Check which lines in the records hold "domain" and report how many there are, with no other text.

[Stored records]

_ _ _ _

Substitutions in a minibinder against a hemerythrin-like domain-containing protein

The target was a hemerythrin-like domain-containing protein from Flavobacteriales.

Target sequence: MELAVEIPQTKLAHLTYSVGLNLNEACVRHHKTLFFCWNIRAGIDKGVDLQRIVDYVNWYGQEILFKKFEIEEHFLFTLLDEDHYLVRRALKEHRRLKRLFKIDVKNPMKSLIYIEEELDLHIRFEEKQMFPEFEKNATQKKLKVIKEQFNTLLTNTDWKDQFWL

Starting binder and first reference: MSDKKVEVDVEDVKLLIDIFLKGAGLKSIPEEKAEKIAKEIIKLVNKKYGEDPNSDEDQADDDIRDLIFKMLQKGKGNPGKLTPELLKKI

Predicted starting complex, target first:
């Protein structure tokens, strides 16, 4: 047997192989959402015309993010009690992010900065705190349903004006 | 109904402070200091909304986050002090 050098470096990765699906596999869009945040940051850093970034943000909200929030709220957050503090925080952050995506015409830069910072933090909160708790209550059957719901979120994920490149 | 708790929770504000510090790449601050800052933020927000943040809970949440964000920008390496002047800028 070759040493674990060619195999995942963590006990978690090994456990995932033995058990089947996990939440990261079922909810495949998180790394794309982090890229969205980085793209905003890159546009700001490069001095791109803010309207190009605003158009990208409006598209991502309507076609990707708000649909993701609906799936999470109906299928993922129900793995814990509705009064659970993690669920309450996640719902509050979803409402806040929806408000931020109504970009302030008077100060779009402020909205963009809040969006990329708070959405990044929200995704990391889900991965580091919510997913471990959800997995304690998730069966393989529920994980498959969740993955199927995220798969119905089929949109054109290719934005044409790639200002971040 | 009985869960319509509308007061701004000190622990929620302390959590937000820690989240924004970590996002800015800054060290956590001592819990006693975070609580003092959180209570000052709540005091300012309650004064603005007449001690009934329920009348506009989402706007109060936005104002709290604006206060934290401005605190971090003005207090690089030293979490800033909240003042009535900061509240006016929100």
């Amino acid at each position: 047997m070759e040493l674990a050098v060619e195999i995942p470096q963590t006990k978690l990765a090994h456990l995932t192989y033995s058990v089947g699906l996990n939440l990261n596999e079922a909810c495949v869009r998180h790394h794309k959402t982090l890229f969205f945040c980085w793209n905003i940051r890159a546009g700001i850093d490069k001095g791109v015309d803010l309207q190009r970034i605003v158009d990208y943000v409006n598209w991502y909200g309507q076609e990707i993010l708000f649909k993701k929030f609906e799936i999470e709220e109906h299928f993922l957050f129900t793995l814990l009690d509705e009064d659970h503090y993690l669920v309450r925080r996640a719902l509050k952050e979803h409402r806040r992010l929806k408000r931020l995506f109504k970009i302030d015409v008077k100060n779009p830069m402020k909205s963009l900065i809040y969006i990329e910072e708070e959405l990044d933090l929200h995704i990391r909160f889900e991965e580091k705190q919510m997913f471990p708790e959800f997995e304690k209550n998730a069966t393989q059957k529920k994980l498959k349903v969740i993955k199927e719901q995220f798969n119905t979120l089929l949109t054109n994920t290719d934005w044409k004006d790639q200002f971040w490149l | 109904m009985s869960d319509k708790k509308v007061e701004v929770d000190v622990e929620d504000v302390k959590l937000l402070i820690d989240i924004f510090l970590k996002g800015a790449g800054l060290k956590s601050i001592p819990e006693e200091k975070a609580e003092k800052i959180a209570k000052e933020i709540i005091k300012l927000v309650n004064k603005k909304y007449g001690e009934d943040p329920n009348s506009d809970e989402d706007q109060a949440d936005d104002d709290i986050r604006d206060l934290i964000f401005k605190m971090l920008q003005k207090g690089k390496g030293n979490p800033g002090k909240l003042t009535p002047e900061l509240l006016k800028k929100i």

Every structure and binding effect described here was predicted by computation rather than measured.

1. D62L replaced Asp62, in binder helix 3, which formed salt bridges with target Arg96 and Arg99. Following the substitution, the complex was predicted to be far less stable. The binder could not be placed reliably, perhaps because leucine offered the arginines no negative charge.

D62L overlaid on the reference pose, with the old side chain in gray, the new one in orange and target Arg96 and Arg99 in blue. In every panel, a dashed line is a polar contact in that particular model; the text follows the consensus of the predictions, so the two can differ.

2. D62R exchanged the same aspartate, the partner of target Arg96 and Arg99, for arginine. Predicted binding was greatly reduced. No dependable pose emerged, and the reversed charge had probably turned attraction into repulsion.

_ _ _ _

Task response » 2